TASK REQUIREMENTS: Give, as a bare number, the count of lines below that contain "Amino".

━━━ SUPPLIED ENTRIES

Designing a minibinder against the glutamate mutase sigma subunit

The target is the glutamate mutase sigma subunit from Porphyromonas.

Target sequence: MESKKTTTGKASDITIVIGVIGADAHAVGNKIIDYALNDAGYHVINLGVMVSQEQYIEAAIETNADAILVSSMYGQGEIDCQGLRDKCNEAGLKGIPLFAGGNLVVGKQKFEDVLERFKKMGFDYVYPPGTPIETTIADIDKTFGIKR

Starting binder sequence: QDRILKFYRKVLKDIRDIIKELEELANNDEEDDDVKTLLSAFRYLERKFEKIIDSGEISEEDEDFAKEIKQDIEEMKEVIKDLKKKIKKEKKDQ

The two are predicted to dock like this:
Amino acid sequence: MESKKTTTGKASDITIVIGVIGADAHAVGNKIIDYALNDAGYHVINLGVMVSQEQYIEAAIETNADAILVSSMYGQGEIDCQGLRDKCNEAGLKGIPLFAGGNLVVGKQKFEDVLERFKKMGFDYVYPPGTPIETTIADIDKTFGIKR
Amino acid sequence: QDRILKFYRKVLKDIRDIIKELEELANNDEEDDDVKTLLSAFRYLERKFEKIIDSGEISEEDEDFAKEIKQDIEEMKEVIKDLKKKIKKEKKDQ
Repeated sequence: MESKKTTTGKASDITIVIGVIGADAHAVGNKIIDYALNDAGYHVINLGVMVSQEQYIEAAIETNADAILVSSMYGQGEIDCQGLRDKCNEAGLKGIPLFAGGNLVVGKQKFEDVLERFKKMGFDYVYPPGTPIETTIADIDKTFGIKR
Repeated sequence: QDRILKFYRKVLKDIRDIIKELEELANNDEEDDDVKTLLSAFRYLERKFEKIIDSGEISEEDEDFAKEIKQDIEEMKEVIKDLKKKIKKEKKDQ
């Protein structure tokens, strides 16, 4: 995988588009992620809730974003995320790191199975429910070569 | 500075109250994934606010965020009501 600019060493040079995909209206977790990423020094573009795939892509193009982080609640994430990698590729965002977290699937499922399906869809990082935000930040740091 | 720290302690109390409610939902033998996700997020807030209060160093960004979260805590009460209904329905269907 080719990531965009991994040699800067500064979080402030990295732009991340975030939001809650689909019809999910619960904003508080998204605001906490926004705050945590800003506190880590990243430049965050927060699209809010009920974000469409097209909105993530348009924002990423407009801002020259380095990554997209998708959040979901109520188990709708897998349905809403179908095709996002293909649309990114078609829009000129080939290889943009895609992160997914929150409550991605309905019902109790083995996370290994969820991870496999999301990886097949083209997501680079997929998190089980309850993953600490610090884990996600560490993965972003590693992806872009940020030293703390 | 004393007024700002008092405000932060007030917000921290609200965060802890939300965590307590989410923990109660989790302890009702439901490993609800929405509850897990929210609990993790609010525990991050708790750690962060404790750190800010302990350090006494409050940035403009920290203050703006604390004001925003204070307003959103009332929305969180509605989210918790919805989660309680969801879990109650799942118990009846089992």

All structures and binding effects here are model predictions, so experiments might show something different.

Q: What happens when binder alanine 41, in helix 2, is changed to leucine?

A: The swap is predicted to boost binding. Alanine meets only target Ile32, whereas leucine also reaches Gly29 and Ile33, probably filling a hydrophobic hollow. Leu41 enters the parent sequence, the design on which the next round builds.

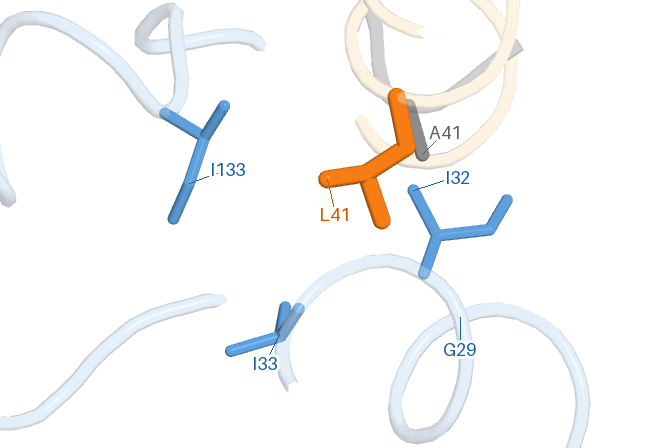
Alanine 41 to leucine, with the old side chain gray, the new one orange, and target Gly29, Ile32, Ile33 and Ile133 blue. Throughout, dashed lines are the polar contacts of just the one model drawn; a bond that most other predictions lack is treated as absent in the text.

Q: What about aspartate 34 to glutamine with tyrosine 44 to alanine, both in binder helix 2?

━━━━━━

RESULT OF THE EXERCISE: 2